Pix4D created a DSM and an orthomosaic which could then be used in ArcMap for further analyses and map-making. Figure 13 features the DSM with hillshade on the left side while the orthomosaic is on the right. A hillshade was ran on the DSM, then given a diverging color symbology and set over the top of the DSM with a translucent effect of 35%. Green areas represent low shade while red areas represent high shade. When comparing these areas of extreme low to high shaded relief to the orthomosaic, many of them represent large piles of sand. In the orthomosaic, the grey/golden areas are the mine and the sand itself. A road running north/south on the right side of the image is clearly visible as it turns into the mine in two different places. A aqua blue body of water just barely appears on the northwestern edge of the 

image while a group of thick trees appears in the middle of the southern edge of the image and just barely on the east side of the image as well. 

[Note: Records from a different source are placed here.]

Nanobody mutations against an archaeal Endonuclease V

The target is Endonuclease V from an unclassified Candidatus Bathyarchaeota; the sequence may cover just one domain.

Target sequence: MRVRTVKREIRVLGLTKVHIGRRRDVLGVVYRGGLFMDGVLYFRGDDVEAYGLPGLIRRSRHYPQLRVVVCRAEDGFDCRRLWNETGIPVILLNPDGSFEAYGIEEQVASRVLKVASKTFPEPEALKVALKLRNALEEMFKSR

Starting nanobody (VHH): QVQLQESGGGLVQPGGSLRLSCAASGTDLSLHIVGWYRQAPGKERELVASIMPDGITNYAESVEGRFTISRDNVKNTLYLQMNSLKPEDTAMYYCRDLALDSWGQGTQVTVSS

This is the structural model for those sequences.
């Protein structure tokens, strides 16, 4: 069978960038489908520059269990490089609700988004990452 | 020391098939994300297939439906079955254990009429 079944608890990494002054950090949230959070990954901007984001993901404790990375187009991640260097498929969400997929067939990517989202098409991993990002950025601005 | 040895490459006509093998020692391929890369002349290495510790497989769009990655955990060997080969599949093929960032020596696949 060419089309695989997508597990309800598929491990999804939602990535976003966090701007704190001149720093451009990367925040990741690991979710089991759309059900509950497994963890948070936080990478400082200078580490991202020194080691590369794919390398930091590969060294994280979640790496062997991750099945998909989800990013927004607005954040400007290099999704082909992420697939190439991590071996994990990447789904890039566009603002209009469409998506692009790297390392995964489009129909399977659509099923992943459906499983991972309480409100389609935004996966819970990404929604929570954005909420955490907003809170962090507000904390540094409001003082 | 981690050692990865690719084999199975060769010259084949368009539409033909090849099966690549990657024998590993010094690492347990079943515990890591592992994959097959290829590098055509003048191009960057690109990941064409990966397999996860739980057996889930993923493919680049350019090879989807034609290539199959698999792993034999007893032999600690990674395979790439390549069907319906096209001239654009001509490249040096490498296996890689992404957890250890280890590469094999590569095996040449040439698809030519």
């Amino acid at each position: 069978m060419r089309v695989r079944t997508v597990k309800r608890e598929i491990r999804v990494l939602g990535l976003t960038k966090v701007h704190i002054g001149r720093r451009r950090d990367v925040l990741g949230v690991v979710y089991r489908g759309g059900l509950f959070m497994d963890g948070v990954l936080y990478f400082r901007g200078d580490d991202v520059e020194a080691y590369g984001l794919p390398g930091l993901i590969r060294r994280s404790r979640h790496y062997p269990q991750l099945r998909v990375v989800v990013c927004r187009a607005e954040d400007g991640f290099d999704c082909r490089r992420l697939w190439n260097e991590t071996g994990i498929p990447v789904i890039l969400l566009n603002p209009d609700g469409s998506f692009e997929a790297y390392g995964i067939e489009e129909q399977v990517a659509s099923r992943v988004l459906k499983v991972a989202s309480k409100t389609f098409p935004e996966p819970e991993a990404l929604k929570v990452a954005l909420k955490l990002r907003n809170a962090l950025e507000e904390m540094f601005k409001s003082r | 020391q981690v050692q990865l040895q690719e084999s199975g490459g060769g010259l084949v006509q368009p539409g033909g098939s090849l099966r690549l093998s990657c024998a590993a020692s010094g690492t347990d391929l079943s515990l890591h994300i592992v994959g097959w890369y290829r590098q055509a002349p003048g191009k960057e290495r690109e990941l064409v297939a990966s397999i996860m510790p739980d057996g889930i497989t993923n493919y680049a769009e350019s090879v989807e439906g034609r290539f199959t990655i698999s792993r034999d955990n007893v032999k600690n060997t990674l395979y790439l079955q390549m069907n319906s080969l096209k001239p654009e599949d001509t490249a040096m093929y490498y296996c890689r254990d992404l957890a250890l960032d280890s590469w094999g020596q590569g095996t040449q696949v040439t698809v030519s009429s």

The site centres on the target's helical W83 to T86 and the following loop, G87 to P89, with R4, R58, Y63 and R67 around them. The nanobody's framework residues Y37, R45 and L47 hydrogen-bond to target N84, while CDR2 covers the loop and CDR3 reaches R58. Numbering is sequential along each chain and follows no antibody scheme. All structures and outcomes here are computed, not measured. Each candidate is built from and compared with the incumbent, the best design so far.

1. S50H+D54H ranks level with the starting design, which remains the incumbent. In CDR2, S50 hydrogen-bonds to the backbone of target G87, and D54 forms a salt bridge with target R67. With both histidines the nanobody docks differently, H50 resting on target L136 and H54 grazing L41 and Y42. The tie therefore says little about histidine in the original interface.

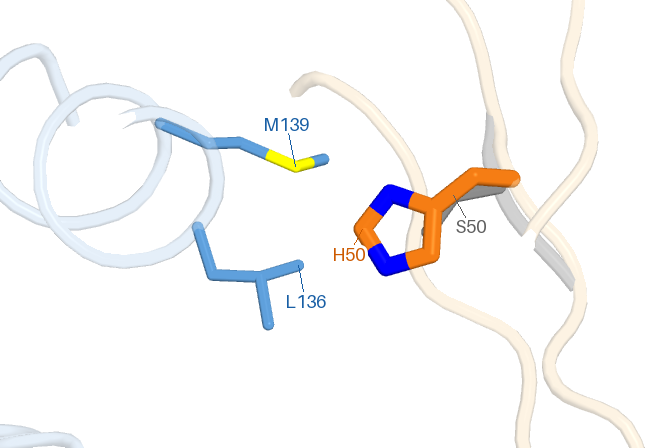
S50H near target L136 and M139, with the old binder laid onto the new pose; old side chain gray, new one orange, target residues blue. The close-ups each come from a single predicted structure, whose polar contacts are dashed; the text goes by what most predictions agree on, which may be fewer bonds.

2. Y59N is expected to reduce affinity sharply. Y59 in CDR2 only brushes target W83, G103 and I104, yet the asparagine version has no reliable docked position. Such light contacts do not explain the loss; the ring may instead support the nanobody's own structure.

 Here is the animation created in Pix4D of the processed Litchfield Flight data which shows the 3D imagery very well by capturing the image from multiple angles at different orientations.


Conclusion

Based simply off of this one activity, which just introduces students to the software without getting into "very advanced" territory, Pix4D seems like a pretty easy program to use and it runs and processes smoothly. All of the steps in setting up the project seem pretty straight forward, although if Dr. Hupy hadn't assisted students in a couple of sections with tips (such as changing the 'Raster DSM' 'Method' to 'Triangulation' in 'Processing Options') the project may not have gone as smoothly. If a user does get tripped up, the program offers many resources for assisting those who are in need of help along the way. I was surprised how easy it was to create the animation of the orthomosaic at the end of the project. Overall Pix4D seems like a good program to use for processing UAS imagery.